Winterborne Home for Mayhem and Mystery

Winterborne Home for Mayhem and Mystery by Ally Carter is a fun middle grade. Winterborne follows family mystery, foster kids, and murder!

Rating: 4 out of 5.

From Goodreads:

Five orphans. Two sword-wielding vigilantes. One mansion. No rules.
April thought she had her happy ending. After all, she has her new house and new friends and new guardian. But she also has a very big new secret.
The kids of Winterborne House are the only ones who know that Gabriel Winterborne—famous billionaire and terrible cook—is really a sword-wielding vigilante.
What they don’t know is that he’s not the only one.
When a masked figure breaks in, looking for something—or someone—it’s clear that Gabriel has met his match, and now no one is safe.

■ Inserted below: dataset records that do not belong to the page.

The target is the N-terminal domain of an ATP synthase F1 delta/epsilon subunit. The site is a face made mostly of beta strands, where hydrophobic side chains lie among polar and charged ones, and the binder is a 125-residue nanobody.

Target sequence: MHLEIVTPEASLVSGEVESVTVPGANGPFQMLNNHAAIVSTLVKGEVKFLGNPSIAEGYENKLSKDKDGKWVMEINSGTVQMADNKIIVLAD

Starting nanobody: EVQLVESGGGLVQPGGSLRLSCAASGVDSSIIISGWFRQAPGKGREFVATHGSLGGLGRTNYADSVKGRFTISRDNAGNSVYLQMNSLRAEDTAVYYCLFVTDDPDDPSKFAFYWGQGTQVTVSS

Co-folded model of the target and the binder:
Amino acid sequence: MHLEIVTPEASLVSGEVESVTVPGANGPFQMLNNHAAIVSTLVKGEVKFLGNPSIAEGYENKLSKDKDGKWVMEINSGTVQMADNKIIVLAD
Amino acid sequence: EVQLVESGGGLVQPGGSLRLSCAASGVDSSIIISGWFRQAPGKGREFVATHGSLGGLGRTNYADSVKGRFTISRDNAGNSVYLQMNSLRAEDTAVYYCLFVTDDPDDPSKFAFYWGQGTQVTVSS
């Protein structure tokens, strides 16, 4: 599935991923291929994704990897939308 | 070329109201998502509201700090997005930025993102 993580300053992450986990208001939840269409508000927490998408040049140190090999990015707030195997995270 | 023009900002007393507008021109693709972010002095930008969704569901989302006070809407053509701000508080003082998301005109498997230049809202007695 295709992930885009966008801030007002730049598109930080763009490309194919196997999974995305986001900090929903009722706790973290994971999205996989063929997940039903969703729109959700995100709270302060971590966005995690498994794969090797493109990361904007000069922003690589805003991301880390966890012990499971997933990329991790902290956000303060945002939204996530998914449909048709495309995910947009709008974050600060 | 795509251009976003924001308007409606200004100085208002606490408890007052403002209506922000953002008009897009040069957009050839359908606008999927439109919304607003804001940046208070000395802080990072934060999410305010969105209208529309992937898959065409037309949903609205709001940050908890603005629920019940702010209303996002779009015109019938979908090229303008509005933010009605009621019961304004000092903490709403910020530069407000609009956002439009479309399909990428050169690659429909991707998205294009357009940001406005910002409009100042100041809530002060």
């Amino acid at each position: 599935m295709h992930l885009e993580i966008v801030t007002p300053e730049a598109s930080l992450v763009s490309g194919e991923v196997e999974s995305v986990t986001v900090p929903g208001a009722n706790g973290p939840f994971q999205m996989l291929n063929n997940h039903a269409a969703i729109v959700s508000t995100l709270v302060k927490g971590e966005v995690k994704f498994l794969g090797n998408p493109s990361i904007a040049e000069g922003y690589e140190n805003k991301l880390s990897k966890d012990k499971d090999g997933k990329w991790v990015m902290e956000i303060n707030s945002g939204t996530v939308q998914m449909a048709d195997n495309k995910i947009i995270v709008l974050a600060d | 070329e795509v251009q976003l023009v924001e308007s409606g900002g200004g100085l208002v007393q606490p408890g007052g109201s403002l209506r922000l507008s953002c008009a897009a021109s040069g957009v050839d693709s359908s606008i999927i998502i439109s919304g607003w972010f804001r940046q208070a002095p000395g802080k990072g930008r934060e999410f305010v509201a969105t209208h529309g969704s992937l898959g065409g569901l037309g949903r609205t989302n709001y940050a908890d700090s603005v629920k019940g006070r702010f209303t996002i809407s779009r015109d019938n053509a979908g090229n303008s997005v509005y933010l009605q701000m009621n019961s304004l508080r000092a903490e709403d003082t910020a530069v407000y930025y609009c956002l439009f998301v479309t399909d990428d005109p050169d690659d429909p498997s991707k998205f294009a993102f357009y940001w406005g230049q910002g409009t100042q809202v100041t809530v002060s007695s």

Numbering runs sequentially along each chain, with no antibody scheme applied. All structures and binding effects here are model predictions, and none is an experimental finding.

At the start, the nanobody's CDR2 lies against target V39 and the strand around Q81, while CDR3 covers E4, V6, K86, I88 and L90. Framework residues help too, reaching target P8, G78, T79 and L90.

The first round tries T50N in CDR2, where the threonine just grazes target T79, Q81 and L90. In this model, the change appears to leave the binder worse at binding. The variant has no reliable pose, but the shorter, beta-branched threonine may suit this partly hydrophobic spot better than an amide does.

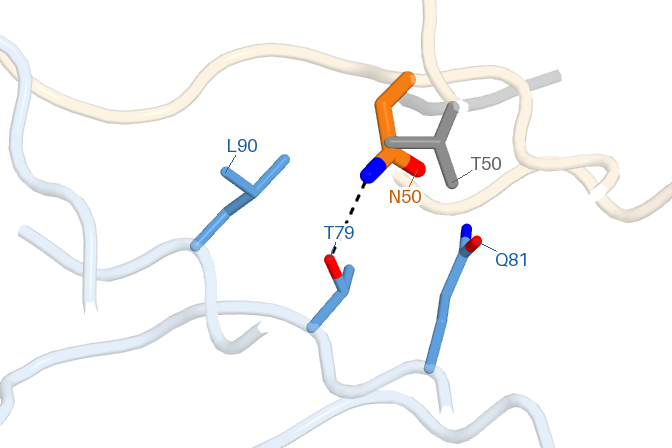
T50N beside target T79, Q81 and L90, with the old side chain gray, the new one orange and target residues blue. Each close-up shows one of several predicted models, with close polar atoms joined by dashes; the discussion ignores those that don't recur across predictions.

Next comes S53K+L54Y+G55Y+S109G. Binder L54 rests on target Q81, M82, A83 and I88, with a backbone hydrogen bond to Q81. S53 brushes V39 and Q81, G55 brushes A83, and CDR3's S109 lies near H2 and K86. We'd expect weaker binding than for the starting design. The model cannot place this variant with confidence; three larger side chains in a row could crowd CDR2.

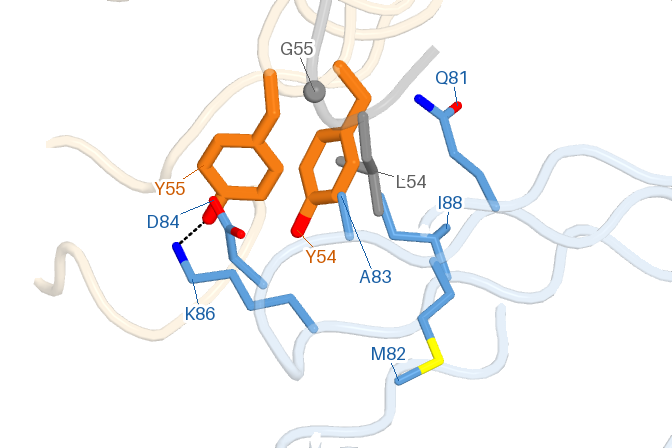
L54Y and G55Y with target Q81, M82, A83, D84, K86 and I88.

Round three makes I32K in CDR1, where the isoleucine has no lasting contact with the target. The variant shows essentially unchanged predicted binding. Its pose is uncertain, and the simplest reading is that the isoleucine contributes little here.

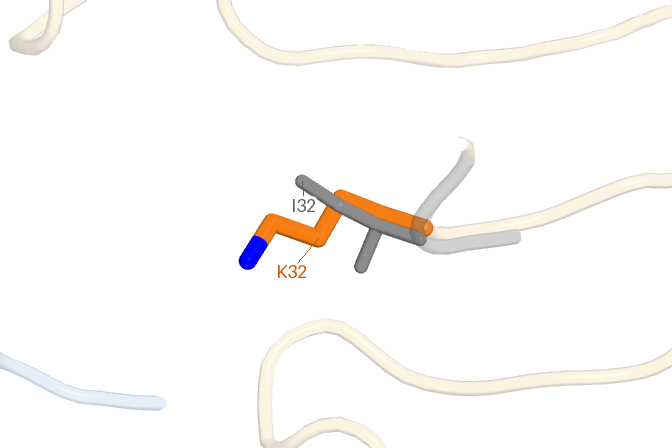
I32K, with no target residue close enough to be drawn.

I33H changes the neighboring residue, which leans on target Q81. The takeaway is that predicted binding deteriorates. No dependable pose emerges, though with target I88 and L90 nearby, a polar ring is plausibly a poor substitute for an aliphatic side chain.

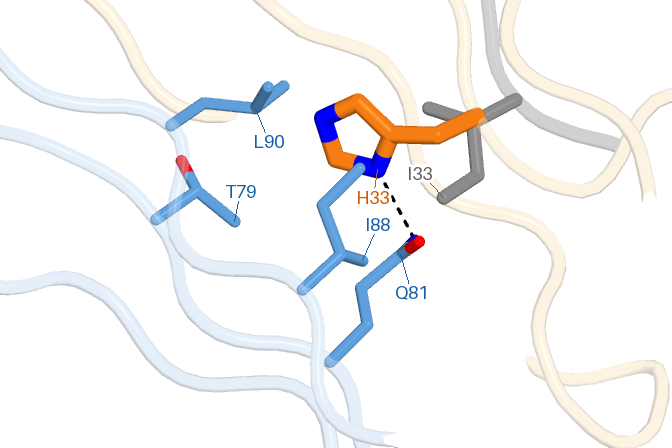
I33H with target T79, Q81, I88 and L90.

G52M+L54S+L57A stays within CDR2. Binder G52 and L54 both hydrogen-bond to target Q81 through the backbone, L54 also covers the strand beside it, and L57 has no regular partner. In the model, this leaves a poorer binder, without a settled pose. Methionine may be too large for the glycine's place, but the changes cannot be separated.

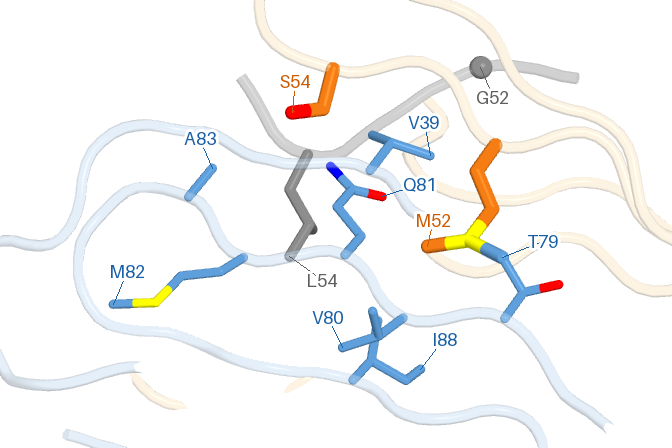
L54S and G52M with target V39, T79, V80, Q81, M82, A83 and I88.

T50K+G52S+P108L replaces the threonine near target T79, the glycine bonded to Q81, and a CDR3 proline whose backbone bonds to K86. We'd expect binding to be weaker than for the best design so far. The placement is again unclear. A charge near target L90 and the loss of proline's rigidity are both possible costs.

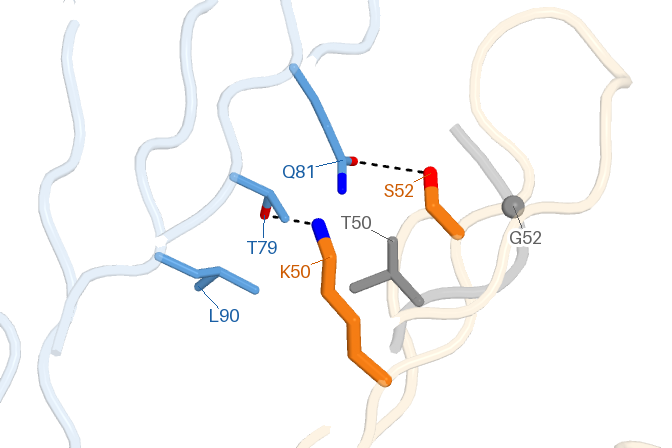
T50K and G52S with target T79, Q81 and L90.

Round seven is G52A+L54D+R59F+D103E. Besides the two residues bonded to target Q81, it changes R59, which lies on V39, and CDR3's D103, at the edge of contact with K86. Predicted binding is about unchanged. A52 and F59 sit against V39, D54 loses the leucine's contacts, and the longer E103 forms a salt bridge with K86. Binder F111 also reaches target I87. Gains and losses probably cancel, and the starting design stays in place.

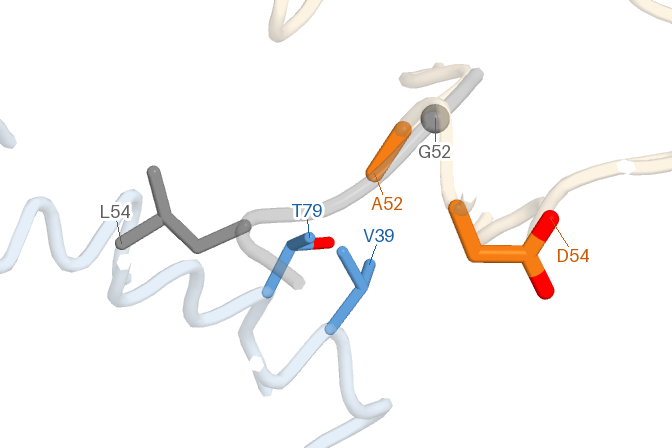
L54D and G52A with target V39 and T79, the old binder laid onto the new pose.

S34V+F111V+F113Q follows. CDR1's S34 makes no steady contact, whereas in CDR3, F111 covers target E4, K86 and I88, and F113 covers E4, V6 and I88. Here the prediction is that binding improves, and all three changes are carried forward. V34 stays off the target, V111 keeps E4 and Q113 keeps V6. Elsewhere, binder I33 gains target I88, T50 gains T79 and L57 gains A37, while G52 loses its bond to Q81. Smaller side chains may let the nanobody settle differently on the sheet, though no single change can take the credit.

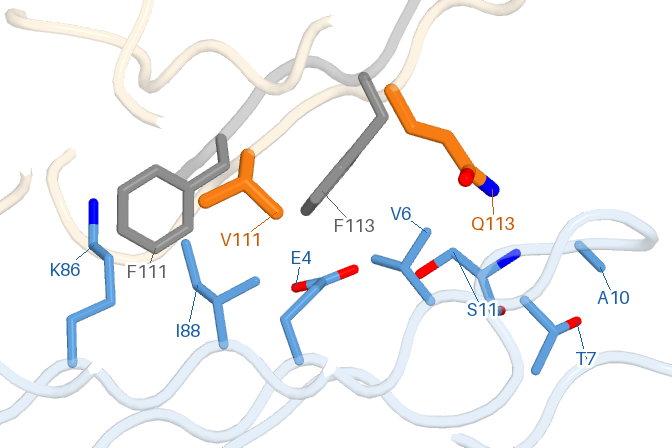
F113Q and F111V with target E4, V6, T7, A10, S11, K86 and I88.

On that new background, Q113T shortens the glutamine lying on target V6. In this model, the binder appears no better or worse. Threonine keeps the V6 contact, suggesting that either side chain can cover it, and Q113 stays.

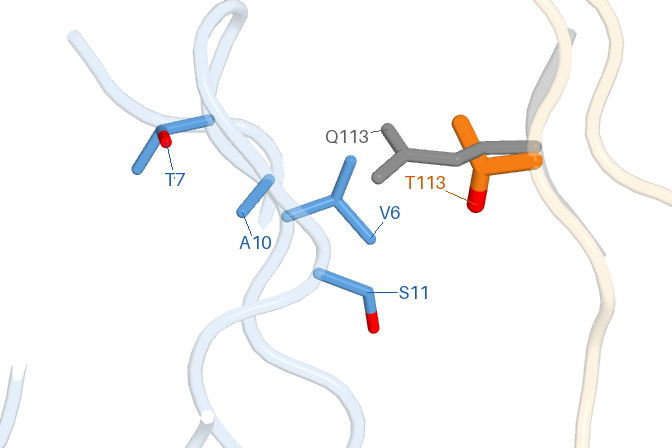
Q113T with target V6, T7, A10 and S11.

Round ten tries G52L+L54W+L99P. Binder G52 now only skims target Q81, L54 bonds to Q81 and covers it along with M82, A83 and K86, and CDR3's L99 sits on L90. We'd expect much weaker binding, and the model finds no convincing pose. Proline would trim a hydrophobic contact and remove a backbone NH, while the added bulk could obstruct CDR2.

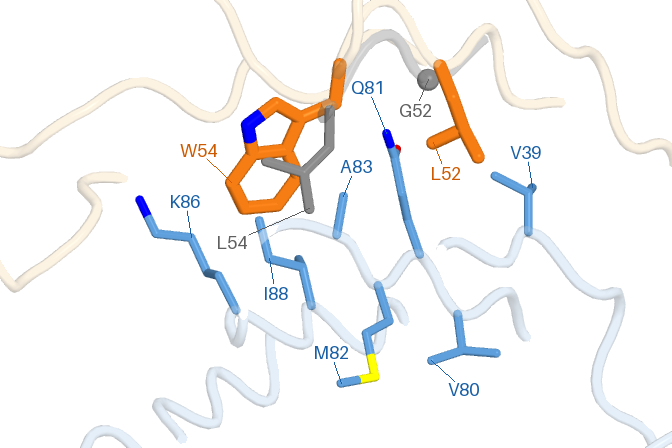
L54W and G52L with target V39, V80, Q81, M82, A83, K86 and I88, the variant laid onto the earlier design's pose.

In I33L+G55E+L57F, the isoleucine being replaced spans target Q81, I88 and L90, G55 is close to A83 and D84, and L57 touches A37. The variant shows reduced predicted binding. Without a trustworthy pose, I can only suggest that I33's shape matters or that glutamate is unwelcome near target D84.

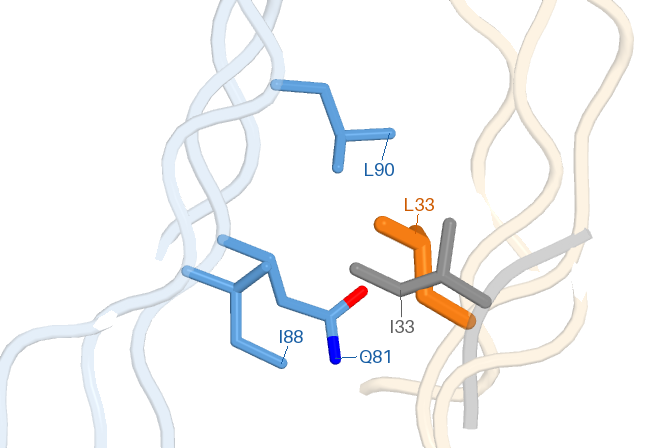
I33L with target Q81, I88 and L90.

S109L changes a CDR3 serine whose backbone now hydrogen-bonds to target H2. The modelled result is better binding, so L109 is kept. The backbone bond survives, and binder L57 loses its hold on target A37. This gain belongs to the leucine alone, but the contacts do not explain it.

April and her friends will have to solve a decades-old mystery to hang on to the most important thing in the world: each other.

“Where April came from, girls almost always had to save themselves.”

Winterborne is a fast-paced continuation of the series Ally Carter is writing. Middle grades are notoriously darker and more realistic than YA books tend to be. This book is no exception to that. As April must explain to her friends the foster system, she’s also having to try and find her missing guardian. She openly laments the amount of stress, and trauma this is. I really appreciated the realism of that and the lack of sugar coating. Children do go through these things (maybe not the murder) and pay for them mentally.

“Everybody left. And Colin and April knew it.”

I enjoyed each of the characters in the book. However, I felt the boys could have had a little more fleshing out. While we know one is charming, and the other went through the same rough foster system as April, that’s about where it ends. Sadie and Violet get considerably more personality and growth. Character growth is important to my reading. When a character isn’t fleshed out enough to grow, it may not be worth having them at all. Despite that, I still adored them all and their relationships with one another.

“But April didn’t play. April Survived. And lately survival was a full-time job.”

The plot itself was really interesting. There was never a dull moment, and the pacing was consistent. The orphans are constantly being come at on all sides. Gabriel and Izzie are missing. On top of it, there’s a social worker trying to get them taken away? I wasn’t aware this was the second book initially but was able to grasp the plot quickly. I think this is important in middle grades, as often, kids are just picking them up at random. While it still felt like a bridge to the next book in the series, it translated well.

“You’re a liar,” April snapped.

“Of course I am. But that doesn’t mean I’m wrong.”

Thank you to Netgalley and the publisher for giving me a copy of this book in exchange for an honest review.